On a suivi peu à peu la progression du baryton italien depuis son Guglielmo salzbourgeois, et on l’a vu devenir un chanteur à peu près inévitable notamment dans Mozart. Puis est arrivé sur le marché, plus récemment Konstantin Krimmel qui lui dispute désormais la primauté. Ce sont tous deux sans aucun doute les mozartiens du futur, chacun dans son style.
Krimmel, que nous venons d’entendre dans son premier Don Giovanni à Munich a un timbre, velouté et une élégance de style aujourd’hui sans doute unique. Il a dans la voix une sorte de jeunesse et d’innocence rouée qui émerveille. Il lui manque un peu de hargne, mais quel début.
Andrè Schuen possède aussi un sens du mot et de la couleur, une ligne impeccable et une expressivité marquée dans un rôle et une mise en scène qui rendent ces qualités indispensables. La voix est un peu plus « mâle », à peine plus rude, les moyens plus affirmés que ceux de Krimmel, et le personnage voulu par la mise en scène nécessite aussi moins d’élégance que le Don Giovanni féminisé de Krimmel voulu par Hermann. Comme les deux chanteurs se disputeront les scènes, il est intéressant de les comparer, parce qu’ils ne seront pas du tout profilés de la même manière. Il y a chez Schuen ici une imperceptible vulgarité, un esprit de décision, une voix magnifiquement jetée en pâture au plaisir dans « Fin ch’han dal vino » mené ici à un train d’enfer et prodigieux de vivacité et de sève, peut-être moins subtil, mais plus le personnage de Don Giovanni voulu par cette mise en scène, tout en blanc dans l’habit et de noir dans l’âme. La performance est parfaitement en phase avec le propos, et Andrè Schuen est un Don Giovanni maîtrisé, prêt à tout et d’une grande présence. Il forme avec Krzysztof Bączyk la paire idéale de ce projet difficile.
Conclusion
Je suis sorti de ce spectacle avec le doute chevillé au corps, séduit par certaines idées, mais moins par d’autres, et surtout le reliant directement ou non à des visions précédentes : Guth par son côté course à la mort, Serebrennikov et son lit d’hôpital, Hermann et Marton avec leur Don Giovanni existant et non existant. En bref, me travaillait cette tendance actuelle à éviter le Don Giovanni mâle puissant blanc ou non.

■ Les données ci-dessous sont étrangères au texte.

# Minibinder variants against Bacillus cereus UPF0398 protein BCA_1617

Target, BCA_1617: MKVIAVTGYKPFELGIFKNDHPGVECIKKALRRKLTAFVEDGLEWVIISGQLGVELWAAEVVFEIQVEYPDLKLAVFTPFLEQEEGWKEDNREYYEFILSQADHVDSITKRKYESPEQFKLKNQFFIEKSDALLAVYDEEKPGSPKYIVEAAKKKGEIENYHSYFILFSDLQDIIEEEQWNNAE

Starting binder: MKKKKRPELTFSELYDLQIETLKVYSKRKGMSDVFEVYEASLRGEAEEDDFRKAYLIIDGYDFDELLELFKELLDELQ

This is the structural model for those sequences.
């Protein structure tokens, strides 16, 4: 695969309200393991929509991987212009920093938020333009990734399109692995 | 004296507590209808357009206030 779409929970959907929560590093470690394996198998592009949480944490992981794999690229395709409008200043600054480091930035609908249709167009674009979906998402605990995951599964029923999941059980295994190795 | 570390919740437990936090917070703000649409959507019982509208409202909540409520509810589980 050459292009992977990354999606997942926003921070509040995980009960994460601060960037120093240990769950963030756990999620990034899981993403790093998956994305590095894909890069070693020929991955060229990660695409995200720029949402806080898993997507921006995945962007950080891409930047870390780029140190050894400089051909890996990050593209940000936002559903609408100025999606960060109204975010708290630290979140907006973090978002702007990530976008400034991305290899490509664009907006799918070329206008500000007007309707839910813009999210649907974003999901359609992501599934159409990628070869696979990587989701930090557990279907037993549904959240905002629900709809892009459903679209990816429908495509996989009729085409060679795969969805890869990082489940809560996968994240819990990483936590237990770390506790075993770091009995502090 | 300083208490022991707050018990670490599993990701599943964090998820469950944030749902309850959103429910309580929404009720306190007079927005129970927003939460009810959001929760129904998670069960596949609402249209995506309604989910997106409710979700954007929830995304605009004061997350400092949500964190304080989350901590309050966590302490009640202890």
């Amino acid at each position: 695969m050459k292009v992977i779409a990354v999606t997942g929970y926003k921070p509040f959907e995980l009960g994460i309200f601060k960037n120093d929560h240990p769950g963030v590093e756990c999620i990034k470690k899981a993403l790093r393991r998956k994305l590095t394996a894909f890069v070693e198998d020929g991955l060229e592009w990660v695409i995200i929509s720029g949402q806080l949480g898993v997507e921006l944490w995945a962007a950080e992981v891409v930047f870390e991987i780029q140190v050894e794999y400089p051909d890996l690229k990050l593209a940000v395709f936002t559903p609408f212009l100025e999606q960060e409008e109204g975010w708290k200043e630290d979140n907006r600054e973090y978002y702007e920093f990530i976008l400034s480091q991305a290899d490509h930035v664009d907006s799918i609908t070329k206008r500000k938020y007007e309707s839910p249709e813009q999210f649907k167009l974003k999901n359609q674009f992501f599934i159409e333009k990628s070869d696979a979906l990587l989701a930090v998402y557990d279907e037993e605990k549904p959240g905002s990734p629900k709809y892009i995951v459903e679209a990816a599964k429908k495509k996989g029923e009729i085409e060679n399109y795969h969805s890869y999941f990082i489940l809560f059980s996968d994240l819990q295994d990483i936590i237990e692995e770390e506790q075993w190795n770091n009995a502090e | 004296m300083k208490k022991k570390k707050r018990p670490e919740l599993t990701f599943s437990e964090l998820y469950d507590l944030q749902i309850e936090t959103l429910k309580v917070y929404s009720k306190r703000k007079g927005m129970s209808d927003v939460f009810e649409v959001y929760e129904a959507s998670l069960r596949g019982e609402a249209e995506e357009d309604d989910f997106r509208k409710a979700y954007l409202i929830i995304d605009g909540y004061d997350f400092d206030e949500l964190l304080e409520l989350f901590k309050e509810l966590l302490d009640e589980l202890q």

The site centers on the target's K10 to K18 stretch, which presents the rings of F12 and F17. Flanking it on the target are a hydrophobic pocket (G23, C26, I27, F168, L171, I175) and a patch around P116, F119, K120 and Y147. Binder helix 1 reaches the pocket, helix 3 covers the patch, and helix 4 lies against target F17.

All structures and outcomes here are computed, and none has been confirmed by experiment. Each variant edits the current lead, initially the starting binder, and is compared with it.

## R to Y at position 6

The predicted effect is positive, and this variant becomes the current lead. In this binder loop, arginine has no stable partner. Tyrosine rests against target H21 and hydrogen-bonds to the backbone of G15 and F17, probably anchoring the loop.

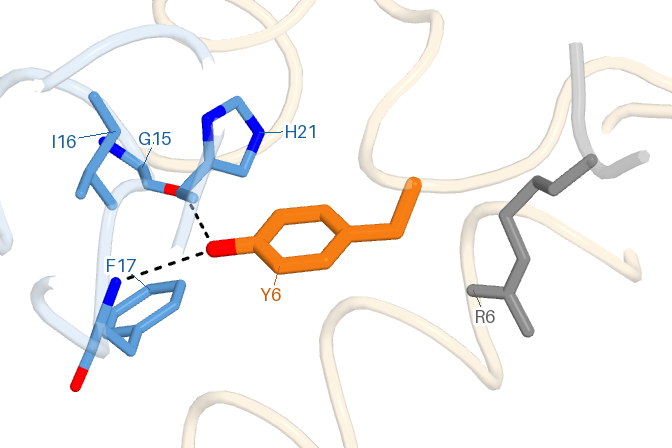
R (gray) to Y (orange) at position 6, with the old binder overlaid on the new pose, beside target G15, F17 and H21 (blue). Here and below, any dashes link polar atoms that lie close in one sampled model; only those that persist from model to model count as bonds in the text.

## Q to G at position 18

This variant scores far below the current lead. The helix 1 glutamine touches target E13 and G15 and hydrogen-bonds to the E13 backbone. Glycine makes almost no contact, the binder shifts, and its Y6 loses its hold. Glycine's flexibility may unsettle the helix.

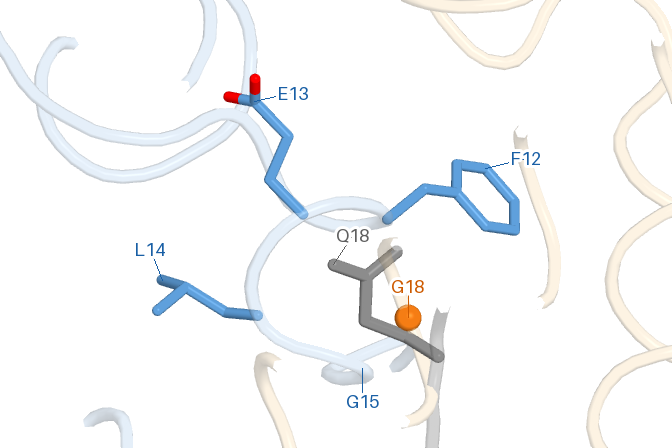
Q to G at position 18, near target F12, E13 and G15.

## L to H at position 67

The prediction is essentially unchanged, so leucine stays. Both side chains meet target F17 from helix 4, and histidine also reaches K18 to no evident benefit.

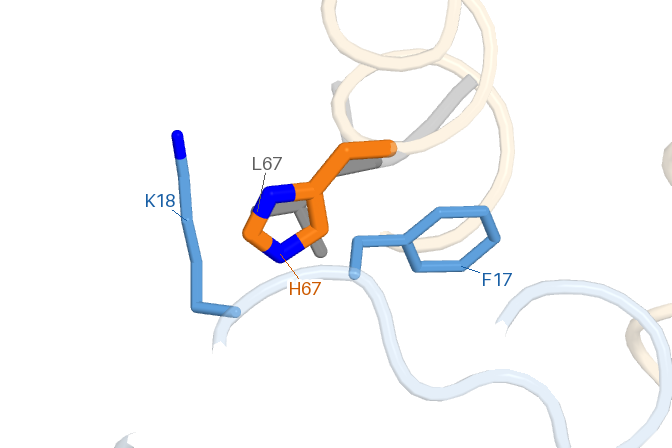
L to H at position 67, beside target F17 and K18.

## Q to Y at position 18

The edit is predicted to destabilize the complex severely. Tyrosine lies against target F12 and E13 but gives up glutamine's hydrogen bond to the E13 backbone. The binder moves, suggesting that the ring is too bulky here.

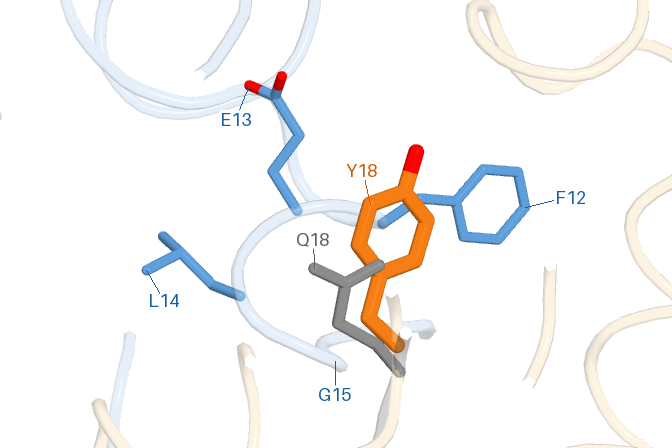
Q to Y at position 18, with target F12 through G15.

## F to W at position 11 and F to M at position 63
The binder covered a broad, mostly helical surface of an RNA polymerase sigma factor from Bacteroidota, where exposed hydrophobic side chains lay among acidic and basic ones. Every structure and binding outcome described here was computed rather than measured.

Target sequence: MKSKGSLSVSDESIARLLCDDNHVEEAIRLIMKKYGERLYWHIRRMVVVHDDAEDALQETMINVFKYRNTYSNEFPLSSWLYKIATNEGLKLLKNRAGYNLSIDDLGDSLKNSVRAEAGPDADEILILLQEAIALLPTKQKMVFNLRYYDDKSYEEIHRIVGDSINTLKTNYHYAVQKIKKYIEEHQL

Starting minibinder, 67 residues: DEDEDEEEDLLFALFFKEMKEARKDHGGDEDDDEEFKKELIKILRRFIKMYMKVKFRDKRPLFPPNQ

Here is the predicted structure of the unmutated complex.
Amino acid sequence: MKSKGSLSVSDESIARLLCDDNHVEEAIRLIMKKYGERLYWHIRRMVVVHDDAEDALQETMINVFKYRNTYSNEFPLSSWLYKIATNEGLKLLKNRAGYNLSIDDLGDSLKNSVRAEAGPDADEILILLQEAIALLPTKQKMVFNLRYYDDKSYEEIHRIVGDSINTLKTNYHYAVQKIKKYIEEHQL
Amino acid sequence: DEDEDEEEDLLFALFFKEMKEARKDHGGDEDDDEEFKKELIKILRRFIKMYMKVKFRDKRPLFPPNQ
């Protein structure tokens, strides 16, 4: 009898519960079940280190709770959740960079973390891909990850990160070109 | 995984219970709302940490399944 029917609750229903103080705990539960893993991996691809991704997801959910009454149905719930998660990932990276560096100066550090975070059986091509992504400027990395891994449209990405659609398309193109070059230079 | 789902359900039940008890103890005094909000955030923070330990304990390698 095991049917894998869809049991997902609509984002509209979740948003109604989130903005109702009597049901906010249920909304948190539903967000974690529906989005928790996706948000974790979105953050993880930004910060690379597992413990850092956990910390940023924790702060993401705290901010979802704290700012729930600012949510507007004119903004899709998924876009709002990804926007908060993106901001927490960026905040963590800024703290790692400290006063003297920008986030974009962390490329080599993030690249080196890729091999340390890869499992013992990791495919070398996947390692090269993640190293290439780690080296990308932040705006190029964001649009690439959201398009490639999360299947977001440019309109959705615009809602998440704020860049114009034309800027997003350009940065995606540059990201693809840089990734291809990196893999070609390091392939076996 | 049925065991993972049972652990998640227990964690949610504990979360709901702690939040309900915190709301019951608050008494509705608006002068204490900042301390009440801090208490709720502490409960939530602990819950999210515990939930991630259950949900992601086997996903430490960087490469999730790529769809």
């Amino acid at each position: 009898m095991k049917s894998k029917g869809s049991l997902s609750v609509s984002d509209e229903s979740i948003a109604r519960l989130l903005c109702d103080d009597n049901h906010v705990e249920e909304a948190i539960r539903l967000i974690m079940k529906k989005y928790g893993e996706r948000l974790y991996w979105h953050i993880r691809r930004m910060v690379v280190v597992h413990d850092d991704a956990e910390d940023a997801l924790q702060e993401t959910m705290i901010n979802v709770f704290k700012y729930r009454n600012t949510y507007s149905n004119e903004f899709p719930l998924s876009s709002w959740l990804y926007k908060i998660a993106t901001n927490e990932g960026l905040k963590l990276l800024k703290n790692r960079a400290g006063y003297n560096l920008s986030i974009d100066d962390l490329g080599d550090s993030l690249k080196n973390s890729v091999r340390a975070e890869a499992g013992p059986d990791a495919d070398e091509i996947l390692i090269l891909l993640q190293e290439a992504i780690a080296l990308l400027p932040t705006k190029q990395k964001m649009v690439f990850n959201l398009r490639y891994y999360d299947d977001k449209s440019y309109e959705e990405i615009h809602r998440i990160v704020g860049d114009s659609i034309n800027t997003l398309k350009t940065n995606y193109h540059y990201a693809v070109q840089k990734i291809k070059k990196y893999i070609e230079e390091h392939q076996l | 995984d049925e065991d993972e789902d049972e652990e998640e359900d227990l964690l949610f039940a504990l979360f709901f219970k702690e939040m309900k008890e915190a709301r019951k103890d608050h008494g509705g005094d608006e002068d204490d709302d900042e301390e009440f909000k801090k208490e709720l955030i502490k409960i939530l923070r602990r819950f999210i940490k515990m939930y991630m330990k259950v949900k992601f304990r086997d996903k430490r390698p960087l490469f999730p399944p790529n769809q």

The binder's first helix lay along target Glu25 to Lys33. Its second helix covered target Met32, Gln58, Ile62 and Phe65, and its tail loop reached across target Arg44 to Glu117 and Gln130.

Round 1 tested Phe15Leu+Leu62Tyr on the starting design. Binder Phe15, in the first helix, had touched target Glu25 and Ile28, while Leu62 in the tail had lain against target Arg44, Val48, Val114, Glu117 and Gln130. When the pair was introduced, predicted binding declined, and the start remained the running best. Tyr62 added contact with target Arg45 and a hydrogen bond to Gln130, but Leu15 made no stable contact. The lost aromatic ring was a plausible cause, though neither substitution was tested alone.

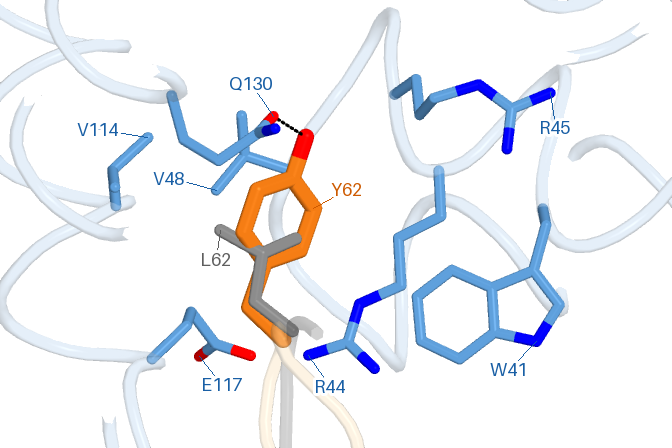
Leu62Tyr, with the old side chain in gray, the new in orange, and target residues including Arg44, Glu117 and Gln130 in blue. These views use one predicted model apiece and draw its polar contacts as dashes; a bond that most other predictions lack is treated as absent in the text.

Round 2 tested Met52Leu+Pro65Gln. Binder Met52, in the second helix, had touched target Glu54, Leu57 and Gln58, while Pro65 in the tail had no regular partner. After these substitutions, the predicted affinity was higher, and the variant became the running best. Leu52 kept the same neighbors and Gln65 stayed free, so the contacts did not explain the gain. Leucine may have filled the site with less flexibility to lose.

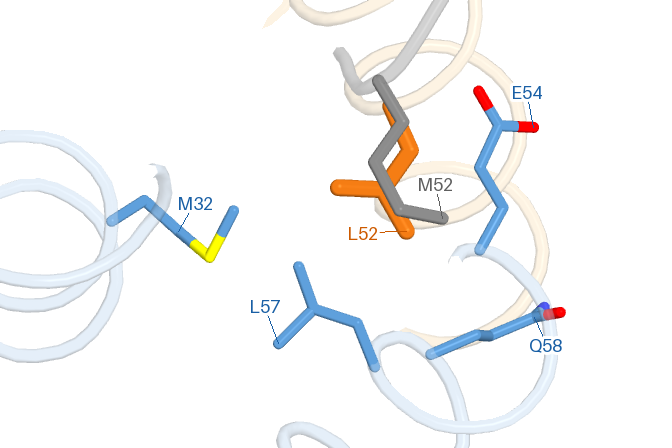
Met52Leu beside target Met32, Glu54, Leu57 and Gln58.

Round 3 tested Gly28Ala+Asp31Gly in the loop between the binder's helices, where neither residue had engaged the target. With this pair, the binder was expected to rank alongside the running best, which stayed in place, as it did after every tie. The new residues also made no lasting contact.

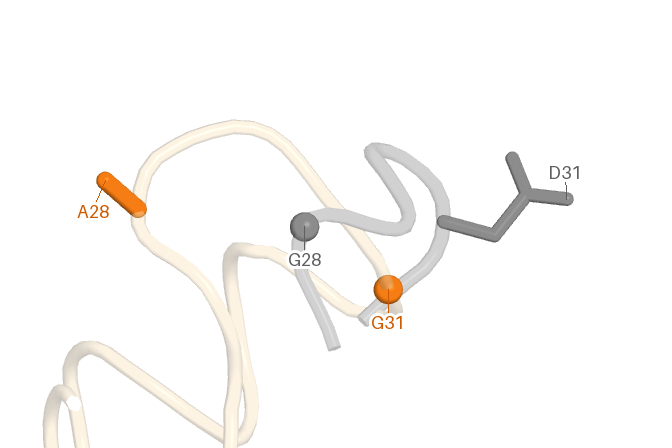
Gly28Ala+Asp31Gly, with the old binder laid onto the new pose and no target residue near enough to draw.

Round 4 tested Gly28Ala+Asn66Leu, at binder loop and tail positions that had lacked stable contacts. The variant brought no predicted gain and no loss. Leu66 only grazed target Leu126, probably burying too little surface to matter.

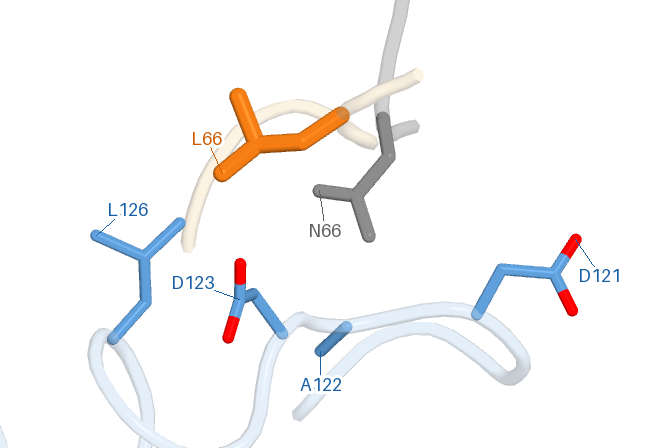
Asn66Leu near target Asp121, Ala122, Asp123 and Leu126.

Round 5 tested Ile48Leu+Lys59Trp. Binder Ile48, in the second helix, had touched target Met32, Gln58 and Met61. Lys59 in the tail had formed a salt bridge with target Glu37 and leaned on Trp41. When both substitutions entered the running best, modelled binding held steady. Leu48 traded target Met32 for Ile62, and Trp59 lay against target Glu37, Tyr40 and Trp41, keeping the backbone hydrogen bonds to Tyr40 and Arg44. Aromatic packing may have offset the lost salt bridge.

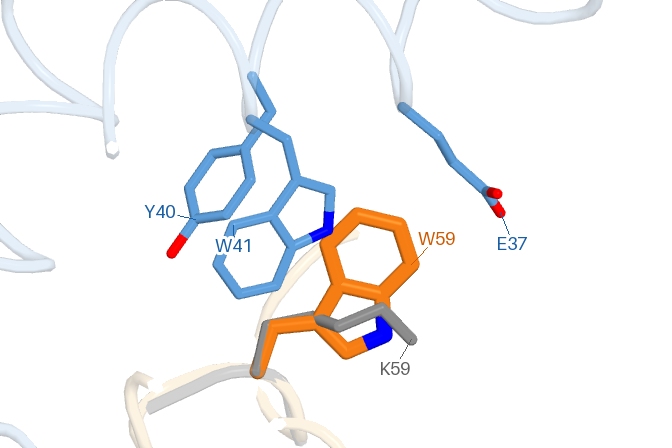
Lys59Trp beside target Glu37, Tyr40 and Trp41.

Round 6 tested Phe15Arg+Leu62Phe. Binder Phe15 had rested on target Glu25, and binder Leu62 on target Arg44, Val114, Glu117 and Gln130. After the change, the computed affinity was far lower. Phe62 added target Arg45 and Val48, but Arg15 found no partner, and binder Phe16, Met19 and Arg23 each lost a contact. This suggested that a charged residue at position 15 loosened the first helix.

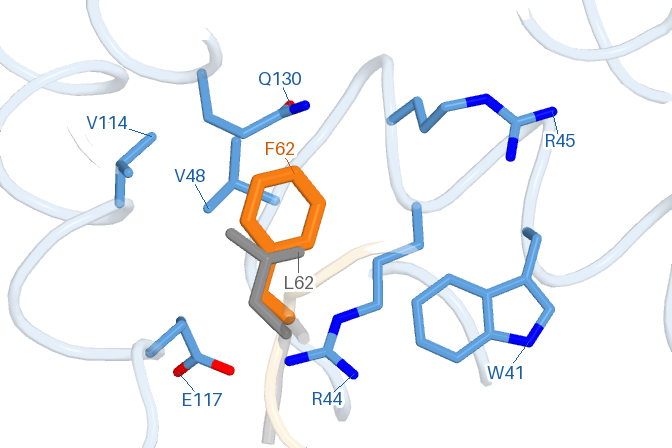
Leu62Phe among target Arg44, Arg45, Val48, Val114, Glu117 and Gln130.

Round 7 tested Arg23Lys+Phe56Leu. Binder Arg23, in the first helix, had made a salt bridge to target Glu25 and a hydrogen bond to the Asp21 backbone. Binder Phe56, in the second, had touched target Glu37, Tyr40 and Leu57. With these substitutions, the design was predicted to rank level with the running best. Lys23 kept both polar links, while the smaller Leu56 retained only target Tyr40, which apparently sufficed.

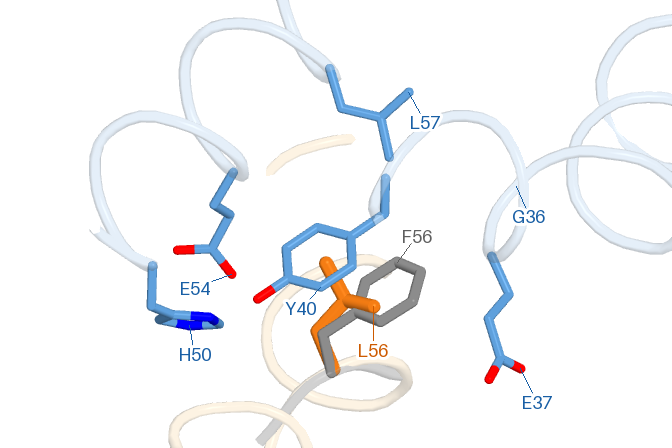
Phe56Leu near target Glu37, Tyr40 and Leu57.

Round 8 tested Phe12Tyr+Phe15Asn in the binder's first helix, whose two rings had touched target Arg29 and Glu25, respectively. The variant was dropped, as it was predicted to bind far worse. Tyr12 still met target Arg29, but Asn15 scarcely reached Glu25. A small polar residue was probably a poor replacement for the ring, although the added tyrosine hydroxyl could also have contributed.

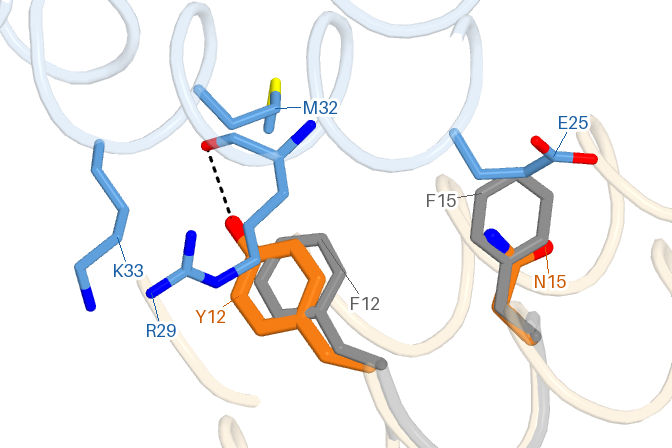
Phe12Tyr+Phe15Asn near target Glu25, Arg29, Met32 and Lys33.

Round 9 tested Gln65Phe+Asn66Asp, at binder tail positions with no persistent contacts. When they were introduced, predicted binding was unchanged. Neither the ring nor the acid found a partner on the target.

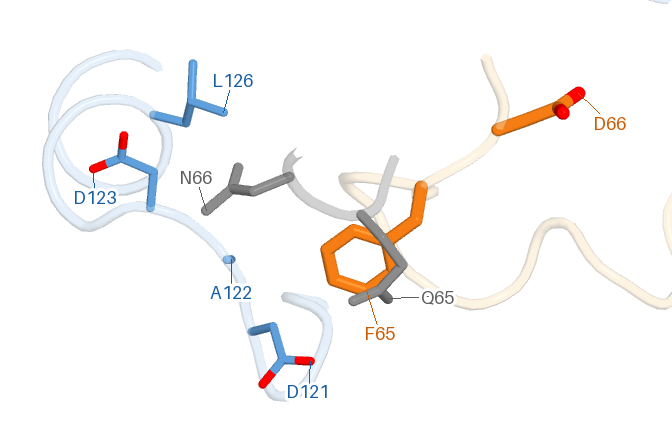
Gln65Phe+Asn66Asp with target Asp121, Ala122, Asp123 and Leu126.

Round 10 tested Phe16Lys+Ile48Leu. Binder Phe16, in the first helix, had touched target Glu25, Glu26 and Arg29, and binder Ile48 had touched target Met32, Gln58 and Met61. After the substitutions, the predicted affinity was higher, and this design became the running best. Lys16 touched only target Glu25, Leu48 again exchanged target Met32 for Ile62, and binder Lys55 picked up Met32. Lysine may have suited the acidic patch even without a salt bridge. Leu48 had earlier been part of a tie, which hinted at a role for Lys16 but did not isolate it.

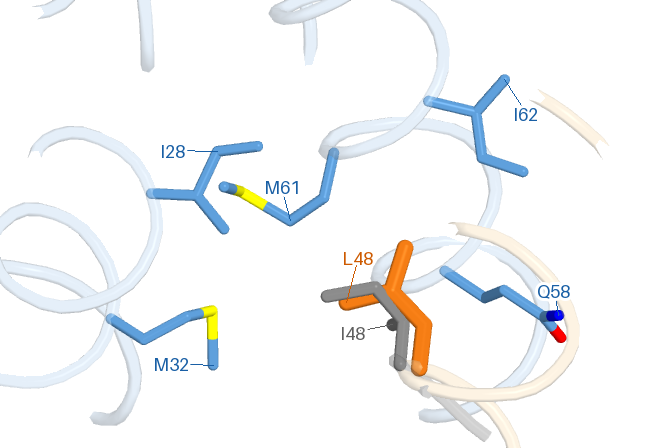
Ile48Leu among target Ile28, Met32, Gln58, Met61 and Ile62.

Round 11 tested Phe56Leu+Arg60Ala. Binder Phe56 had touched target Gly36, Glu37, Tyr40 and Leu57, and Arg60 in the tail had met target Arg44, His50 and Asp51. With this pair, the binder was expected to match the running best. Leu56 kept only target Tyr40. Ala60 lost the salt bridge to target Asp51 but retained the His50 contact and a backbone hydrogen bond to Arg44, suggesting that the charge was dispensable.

J’avoue que la perplexité est devenue intérêt quand j’ai commencé à considérer le costume de Don Giovanni, qui me faisait penser à Pulcinella ou Pierrot, un peu des marionnettes de commedia dell’arte, et puis cette première scène du commandeur mourant sur la scène du cimetière, qui ouvrait un récit spécifique, et peu à peu j’ai repassé les données de ce travail qui est tout sauf improvisé et tout sauf hors sujet.
Certes, les bruitages et les cris intempestifs sont inutiles, certes, certains éléments me semblent mal cadrer avec le propos, certes, le décor n’est pas très excitant et pas si bien fait, mais ce travail nous plonge dans la réalité du mythe et notre rapport à lui, ce qui n’est pas peu. Vocalement quelques haut et quelques bas s’équilibrent sans rien de délétère, et musicalement Sir Simon Rattle dont je ne suis pas un des plus fidèles auditeurs tient hautement et vigoureusement l’ensemble. Alors je vais aller à contre-courant et affirmer nettement que dans son ensemble, cette production fait honneur à Aix, et Pierre Audi que nous regrettons tous a montré encore ici son audace et son intuition à offrir une voie vraiment autre pour cet emblème aixois qu’est Don Giovanni.